Sou visto, logo existo 

Por

Vera Lúcia Braga de Moura*

Em 06.08.2020

Um novo tipo de articulação está ocorrendo entre as pessoas. Outro tipo de elaboração, interação está sendo configurada e formada há um tempo. A intimidade atual já não é mais a mesma de outros tempos. O psicanalista Chaim Samuel Katz, em entrevista ao jornal O Globo, afirma que vivemos numa “sociedade confessional”. Para esse pensador, a questão é saber que tipo de pessoas vai surgir a partir das mudanças de significados, como o da intimidade num tempo visibilizado pela mera exposição do já consagrado reality show existencial. Diante desse novo quadro social surgem várias atividades para o ser humano desempenhar que levam à criação de múltiplas identidades e geram uma perda/afastamento de si mesmo.

A inserção na sociedade confessional é aberta a todos e todas de forma atraente e sedutora. Porém, quem não se habilita a essa imersão precisa aprender com a versão atualizada do cogito de Descartes: “Sou visto, logo sou”, como mostra o sociólogo Zygmunt Bauman (2014, p.37) em sua obra “Cegueira Moral”. Dessa forma, quanto mais pessoas me veem, me visualizam, estabelecem conexão, mais EU SOU, mais eu existo. Assim, o paraíso dessa aparição do EU SOU, dessa visibilidade mais contundente, são as mídias digitais, as redes sociais. Por isso,precisa-se estar conectado o tempo todo para que não se perca um minuto de exposição.

O lema é interagir com os likes, em curtidas digitais, efêmeras, homogêneas, em detrimento de lampejos de presença, da outra pessoa, na busca incessante por curtidas digitais e aparecimentos virtuais.

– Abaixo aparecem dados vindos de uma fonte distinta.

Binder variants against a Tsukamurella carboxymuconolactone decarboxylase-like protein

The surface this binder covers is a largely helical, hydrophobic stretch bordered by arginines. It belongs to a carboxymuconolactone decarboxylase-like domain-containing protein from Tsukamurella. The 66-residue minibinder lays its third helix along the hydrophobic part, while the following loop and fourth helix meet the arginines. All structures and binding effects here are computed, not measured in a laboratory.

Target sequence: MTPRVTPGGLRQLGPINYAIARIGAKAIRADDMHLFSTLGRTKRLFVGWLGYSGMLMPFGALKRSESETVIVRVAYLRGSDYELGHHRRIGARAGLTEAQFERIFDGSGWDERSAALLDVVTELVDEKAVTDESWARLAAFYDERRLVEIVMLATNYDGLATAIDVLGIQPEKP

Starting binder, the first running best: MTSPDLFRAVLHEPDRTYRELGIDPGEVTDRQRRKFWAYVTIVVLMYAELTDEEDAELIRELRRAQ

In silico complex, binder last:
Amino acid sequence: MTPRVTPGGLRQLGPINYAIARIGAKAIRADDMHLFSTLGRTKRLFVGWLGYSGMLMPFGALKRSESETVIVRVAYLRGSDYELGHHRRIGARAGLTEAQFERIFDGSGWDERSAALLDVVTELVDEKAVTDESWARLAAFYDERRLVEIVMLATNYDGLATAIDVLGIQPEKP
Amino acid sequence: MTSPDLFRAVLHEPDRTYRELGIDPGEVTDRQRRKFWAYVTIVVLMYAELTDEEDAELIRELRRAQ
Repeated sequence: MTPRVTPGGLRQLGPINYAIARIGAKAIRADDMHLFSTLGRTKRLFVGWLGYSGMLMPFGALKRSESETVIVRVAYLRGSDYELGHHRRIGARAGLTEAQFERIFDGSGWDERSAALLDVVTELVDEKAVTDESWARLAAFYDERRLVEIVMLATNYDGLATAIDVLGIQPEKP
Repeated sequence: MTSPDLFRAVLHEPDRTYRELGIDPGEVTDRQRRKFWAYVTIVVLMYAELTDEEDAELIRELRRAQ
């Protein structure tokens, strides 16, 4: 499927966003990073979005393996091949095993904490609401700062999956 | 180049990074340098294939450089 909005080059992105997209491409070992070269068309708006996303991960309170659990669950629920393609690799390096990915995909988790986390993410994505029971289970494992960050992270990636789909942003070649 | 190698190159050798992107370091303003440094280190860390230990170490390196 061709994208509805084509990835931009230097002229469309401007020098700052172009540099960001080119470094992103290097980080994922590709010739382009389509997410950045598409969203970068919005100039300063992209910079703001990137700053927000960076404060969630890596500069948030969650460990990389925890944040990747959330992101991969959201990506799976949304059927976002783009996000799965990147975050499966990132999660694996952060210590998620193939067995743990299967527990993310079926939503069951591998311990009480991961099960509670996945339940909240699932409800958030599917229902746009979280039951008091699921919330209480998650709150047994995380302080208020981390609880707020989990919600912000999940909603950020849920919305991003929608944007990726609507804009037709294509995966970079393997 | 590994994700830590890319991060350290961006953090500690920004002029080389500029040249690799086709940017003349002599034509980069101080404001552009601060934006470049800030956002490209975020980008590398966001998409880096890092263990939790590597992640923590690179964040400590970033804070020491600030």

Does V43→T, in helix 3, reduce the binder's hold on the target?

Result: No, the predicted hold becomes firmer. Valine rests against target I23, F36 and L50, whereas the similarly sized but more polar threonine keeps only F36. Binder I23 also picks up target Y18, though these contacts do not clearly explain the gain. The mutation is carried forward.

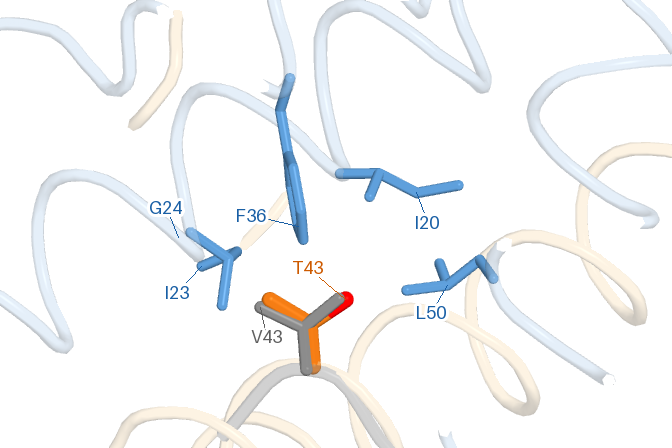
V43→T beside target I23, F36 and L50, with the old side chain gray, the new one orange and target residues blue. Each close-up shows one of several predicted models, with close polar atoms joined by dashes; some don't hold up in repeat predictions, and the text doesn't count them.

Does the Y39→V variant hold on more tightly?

Essa corrida para ser vista torna a pessoa um ser quase inumano, perdendo as suas aspirações, seus desejos, seus sonhos, suas memórias, seu pertencimento social, suas criticidades, seus gostos afetivos, sua sensibilidade em relação a si mesmo e aos outros seres humanos. O seu lugar se torna um não lugar. Não existe mais a necessidade de pertencimento, de singularidades, de memória afetiva, da relação com as outras pessoas, pois seduzidos pelos valores fluidos e voláteis da modernidade, esquecemos de nós mesmos, da nossa historicidade, dos valores humanos. A relação interpessoal dialógica dá lugar a um imenso vácuo em que quase nunca se estabelece uma interação, encontros, afetividades, sonhos coletivos, experiências conjuntas. O lema é interagir com os likes, em curtidas digitais, efêmeras, homogêneas, em detrimento de lampejos de presença, da outra pessoa, na busca incessante por curtidas digitais e aparecimentos virtuais. Situações rotineiras entre duas pessoas podem não encantar, todavia, as rotinas das massas digitais dotam-se de autossentidos e autoencantamentos, excluindo a necessidade de mais uma experiência humana interpessoal não digital.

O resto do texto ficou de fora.